_EXERCISE GOAL_.
Only the pictures stay out; every record is to be quoted exactly.

[Records from a data collection]
══════════
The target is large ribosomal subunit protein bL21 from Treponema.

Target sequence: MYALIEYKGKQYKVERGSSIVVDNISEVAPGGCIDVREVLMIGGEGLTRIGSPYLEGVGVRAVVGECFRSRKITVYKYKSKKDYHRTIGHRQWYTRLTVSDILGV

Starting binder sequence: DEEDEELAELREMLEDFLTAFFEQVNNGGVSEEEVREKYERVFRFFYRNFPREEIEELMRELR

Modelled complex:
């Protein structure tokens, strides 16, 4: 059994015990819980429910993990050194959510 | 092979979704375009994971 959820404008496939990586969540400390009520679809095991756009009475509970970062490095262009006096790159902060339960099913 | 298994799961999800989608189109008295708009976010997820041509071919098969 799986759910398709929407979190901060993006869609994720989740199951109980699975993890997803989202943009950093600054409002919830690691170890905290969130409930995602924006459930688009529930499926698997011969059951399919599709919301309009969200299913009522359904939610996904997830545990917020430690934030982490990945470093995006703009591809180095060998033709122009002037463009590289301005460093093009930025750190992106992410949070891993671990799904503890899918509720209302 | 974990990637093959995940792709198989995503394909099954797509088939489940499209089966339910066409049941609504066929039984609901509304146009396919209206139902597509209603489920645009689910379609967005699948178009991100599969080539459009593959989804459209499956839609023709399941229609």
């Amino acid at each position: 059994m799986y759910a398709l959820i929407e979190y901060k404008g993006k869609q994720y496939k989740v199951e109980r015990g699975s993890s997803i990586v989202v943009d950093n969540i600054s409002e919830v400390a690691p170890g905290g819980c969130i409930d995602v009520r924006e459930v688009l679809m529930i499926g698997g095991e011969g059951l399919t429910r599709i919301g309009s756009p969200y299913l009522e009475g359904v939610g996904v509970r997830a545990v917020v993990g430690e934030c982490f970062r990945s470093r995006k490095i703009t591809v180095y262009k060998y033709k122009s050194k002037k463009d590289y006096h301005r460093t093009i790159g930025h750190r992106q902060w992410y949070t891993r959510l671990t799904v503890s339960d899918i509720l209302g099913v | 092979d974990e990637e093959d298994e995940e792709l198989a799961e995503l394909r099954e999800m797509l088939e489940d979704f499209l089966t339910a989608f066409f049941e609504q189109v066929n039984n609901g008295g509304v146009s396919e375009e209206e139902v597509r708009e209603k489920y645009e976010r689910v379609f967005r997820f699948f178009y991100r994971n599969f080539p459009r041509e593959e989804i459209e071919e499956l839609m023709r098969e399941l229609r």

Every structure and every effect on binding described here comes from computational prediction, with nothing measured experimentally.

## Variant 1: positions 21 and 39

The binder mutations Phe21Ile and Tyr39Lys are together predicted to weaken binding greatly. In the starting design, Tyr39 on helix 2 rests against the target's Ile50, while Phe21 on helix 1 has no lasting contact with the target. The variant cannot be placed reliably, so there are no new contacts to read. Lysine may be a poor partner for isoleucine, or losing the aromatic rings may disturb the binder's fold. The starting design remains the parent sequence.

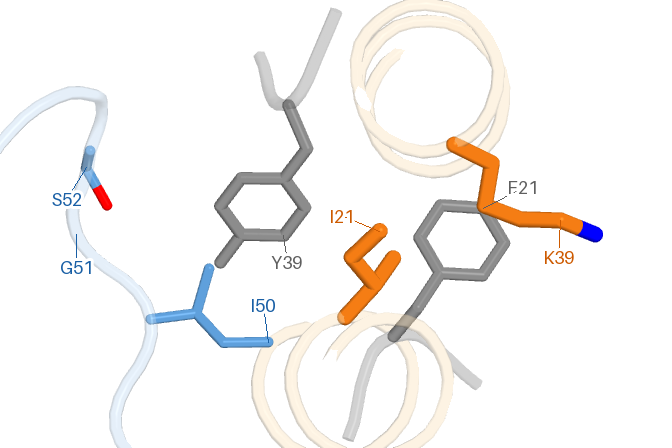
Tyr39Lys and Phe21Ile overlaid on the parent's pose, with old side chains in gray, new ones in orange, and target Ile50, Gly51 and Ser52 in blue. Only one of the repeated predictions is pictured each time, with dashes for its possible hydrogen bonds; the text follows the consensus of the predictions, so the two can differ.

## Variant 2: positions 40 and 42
══════════
_YOUR SOLUTION_.
The target is large ribosomal subunit protein bL21 from Treponema.

Target sequence: MYALIEYKGKQYKVERGSSIVVDNISEVAPGGCIDVREVLMIGGEGLTRIGSPYLEGVGVRAVVGECFRSRKITVYKYKSKKDYHRTIGHRQWYTRLTVSDILGV

Starting binder sequence: DEEDEELAELREMLEDFLTAFFEQVNNGGVSEEEVREKYERVFRFFYRNFPREEIEELMRELR

Modelled complex:
């Protein structure tokens, strides 16, 4: 059994015990819980429910993990050194959510 | 092979979704375009994971 959820404008496939990586969540400390009520679809095991756009009475509970970062490095262009006096790159902060339960099913 | 298994799961999800989608189109008295708009976010997820041509071919098969 799986759910398709929407979190901060993006869609994720989740199951109980699975993890997803989202943009950093600054409002919830690691170890905290969130409930995602924006459930688009529930499926698997011969059951399919599709919301309009969200299913009522359904939610996904997830545990917020430690934030982490990945470093995006703009591809180095060998033709122009002037463009590289301005460093093009930025750190992106992410949070891993671990799904503890899918509720209302 | 974990990637093959995940792709198989995503394909099954797509088939489940499209089966339910066409049941609504066929039984609901509304146009396919209206139902597509209603489920645009689910379609967005699948178009991100599969080539459009593959989804459209499956839609023709399941229609």
């Amino acid at each position: 059994m799986y759910a398709l959820i929407e979190y901060k404008g993006k869609q994720y496939k989740v199951e109980r015990g699975s993890s997803i990586v989202v943009d950093n969540i600054s409002e919830v400390a690691p170890g905290g819980c969130i409930d995602v009520r924006e459930v688009l679809m529930i499926g698997g095991e011969g059951l399919t429910r599709i919301g309009s756009p969200y299913l009522e009475g359904v939610g996904v509970r997830a545990v917020v993990g430690e934030c982490f970062r990945s470093r995006k490095i703009t591809v180095y262009k060998y033709k122009s050194k002037k463009d590289y006096h301005r460093t093009i790159g930025h750190r992106q902060w992410y949070t891993r959510l671990t799904v503890s339960d899918i509720l209302g099913v | 092979d974990e990637e093959d298994e995940e792709l198989a799961e995503l394909r099954e999800m797509l088939e489940d979704f499209l089966t339910a989608f066409f049941e609504q189109v066929n039984n609901g008295g509304v146009s396919e375009e209206e139902v597509r708009e209603k489920y645009e976010r689910v379609f967005r997820f699948f178009y991100r994971n599969f080539p459009r041509e593959e989804i459209e071919e499956l839609m023709r098969e399941l229609r």

Every structure and every effect on binding described here comes from computational prediction, with nothing measured experimentally.

## Variant 1: positions 21 and 39

The binder mutations Phe21Ile and Tyr39Lys are together predicted to weaken binding greatly. In the starting design, Tyr39 on helix 2 rests against the target's Ile50, while Phe21 on helix 1 has no lasting contact with the target. The variant cannot be placed reliably, so there are no new contacts to read. Lysine may be a poor partner for isoleucine, or losing the aromatic rings may disturb the binder's fold. The starting design remains the parent sequence.

Tyr39Lys and Phe21Ile overlaid on the parent's pose, with old side chains in gray, new ones in orange, and target Ile50, Gly51 and Ser52 in blue. Only one of the repeated predictions is pictured each time, with dashes for its possible hydrogen bonds; the text follows the consensus of the predictions, so the two can differ.

## Variant 2: positions 40 and 42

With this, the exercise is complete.